● **Work task**: Starting at the line with "HC F102H/L105A was" and ending at the line with "## HC H113M", print exactly the lines of the entries below. Pictures do not belong in the copy.

*** Opening of Given records ***

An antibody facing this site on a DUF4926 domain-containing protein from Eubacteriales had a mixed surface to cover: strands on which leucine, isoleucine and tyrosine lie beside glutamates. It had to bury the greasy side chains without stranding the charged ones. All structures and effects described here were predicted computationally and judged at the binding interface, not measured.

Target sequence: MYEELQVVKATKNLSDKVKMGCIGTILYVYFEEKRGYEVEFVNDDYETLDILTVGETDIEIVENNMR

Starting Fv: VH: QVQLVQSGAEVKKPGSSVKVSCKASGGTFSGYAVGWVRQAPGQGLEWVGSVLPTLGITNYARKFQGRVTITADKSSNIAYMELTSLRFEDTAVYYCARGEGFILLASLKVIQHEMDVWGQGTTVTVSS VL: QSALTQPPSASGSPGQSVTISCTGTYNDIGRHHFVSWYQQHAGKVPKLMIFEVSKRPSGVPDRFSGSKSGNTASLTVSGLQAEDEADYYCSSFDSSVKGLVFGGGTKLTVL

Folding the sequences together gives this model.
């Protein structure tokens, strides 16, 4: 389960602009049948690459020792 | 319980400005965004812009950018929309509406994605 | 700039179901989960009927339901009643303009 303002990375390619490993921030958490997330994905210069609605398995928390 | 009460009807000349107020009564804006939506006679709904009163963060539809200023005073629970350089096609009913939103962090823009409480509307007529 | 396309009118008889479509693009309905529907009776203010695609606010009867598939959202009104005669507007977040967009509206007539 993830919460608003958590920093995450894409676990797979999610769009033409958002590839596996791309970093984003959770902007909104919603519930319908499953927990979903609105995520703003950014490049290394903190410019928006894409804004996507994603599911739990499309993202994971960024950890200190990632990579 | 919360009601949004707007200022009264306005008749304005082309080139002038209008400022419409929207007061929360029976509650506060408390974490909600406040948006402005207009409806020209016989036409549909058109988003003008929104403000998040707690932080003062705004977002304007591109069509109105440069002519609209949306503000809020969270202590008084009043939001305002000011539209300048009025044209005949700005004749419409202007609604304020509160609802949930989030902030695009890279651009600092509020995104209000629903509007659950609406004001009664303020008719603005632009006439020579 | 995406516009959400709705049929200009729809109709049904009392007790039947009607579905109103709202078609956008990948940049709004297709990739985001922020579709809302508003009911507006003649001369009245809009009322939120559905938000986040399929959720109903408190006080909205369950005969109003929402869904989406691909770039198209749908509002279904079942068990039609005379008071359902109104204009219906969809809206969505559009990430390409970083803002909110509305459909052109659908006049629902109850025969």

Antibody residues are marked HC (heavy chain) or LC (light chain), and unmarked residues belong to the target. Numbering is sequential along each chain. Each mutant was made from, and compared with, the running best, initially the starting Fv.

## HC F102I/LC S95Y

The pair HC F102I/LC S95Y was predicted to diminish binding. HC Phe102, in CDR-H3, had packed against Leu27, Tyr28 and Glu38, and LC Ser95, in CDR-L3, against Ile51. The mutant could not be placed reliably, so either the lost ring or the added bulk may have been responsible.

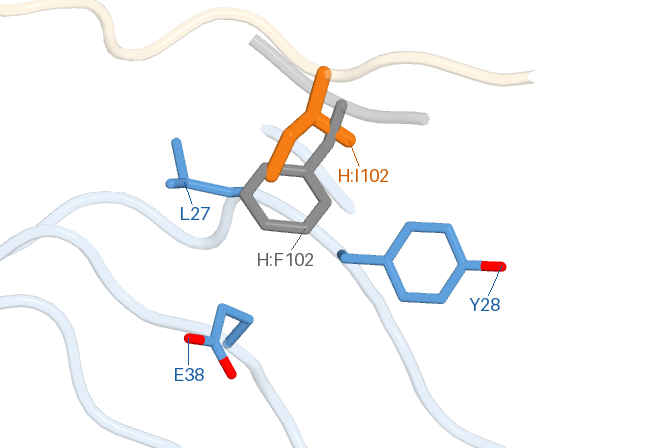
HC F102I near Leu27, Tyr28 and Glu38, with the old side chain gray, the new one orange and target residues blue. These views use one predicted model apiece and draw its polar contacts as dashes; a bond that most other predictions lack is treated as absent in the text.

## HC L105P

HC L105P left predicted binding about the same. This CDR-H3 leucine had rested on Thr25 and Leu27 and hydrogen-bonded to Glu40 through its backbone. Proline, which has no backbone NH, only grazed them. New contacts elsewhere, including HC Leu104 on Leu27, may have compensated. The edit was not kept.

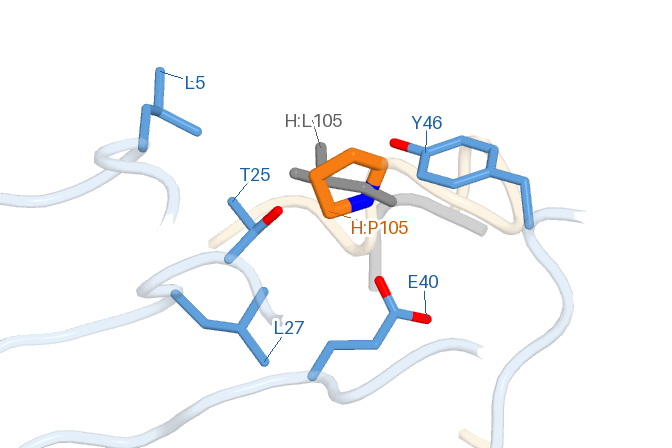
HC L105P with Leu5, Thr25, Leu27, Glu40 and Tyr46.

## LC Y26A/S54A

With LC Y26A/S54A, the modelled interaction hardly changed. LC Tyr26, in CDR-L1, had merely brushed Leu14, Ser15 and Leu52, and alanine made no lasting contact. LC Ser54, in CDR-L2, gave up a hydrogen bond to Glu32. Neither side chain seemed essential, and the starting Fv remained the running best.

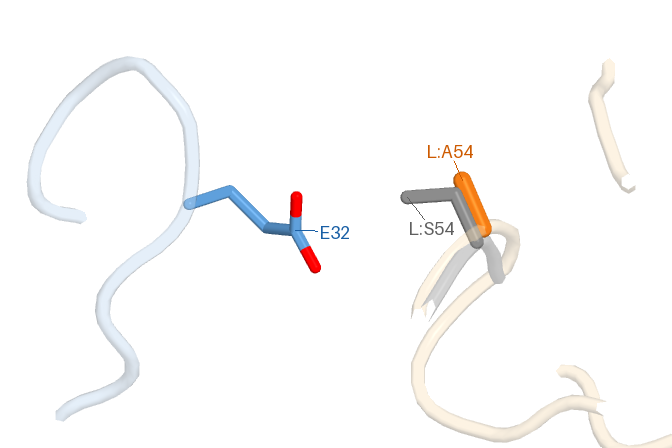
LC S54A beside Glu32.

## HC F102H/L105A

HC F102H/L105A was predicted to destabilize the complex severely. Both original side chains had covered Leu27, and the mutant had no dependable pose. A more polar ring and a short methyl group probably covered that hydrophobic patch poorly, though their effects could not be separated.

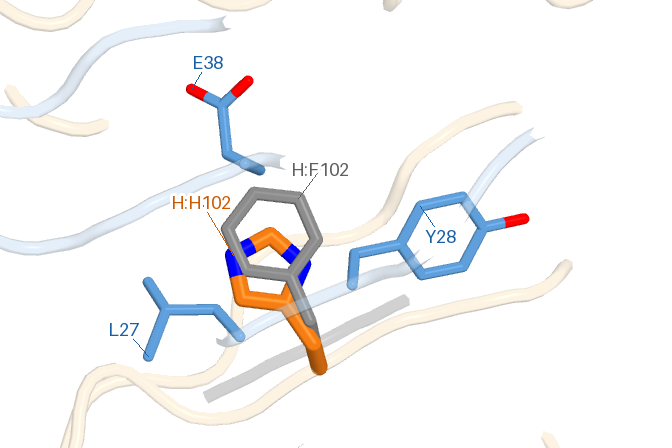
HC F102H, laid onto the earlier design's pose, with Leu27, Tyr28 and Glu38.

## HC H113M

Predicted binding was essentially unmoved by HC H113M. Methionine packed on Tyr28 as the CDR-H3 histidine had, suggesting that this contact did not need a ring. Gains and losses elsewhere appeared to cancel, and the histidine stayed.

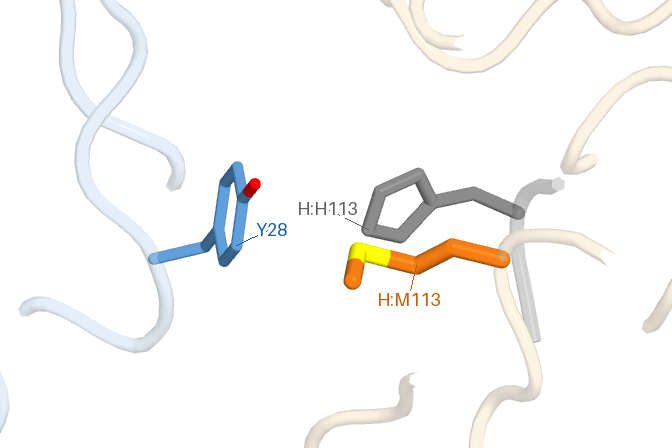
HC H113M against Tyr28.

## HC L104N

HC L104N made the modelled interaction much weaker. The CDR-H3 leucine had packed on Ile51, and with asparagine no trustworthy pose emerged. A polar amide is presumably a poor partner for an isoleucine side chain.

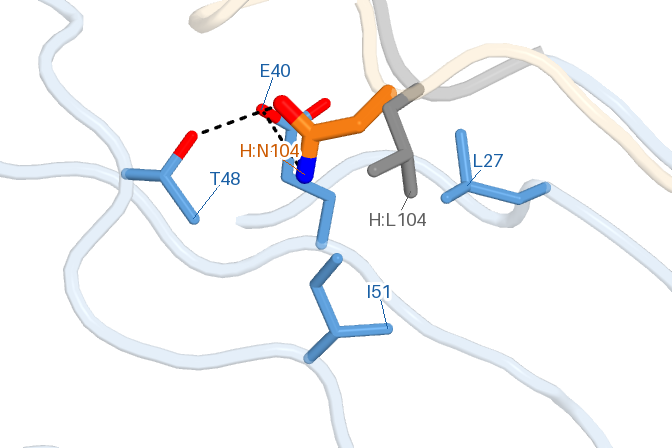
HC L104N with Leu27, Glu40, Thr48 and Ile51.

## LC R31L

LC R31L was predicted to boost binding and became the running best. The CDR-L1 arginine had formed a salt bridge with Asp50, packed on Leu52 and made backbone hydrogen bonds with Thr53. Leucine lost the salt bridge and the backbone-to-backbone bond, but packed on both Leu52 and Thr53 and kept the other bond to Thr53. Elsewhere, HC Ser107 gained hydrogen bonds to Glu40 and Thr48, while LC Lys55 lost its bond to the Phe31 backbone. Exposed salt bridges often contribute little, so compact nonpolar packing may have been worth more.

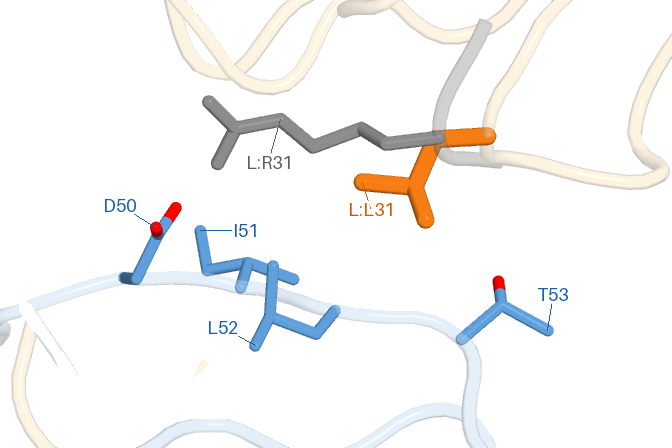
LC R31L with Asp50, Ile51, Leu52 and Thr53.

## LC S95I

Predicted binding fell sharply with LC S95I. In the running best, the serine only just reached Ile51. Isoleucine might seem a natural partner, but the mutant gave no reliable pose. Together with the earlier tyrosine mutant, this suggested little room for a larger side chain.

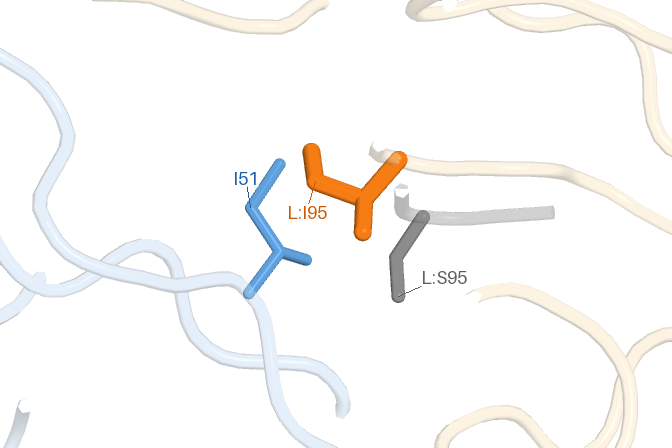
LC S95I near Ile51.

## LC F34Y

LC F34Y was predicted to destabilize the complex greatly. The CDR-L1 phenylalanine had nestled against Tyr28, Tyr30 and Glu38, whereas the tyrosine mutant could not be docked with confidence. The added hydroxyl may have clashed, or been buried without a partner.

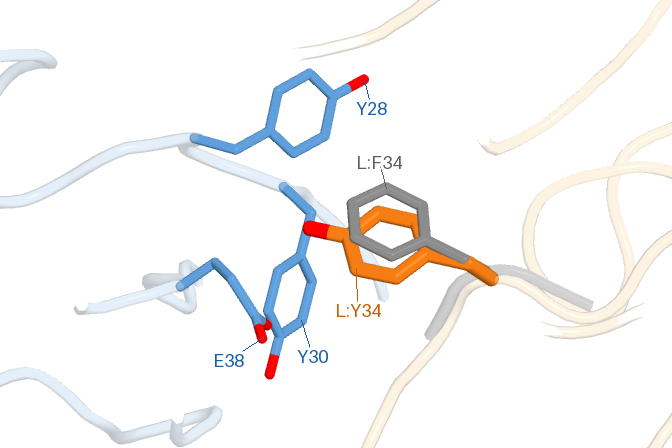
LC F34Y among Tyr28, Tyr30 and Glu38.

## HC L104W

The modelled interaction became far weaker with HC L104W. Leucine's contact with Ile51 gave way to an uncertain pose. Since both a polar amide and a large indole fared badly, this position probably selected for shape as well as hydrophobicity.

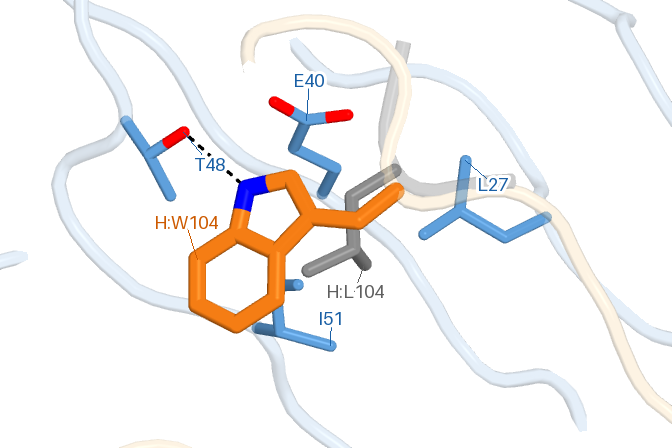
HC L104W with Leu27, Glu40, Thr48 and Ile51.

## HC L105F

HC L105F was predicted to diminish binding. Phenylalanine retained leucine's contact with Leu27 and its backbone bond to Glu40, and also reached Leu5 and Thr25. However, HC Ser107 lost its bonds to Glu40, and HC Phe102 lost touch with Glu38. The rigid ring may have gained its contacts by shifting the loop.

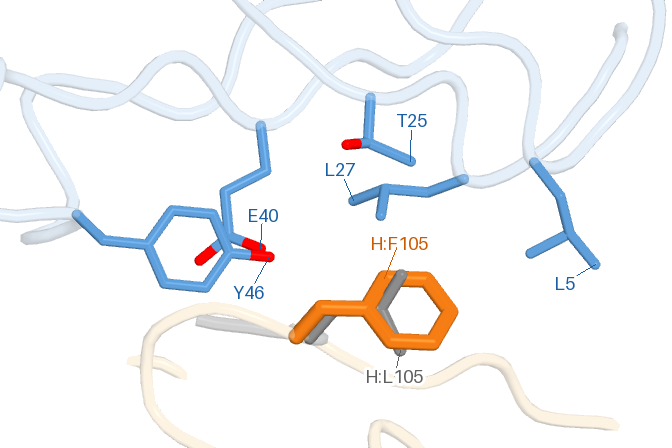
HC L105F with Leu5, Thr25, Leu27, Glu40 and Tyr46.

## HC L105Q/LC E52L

*** Close of Given records ***

● **The answer**:
HC F102H/L105A was predicted to destabilize the complex severely. Both original side chains had covered Leu27, and the mutant had no dependable pose. A more polar ring and a short methyl group probably covered that hydrophobic patch poorly, though their effects could not be separated.

HC F102H, laid onto the earlier design's pose, with Leu27, Tyr28 and Glu38.

## HC H113M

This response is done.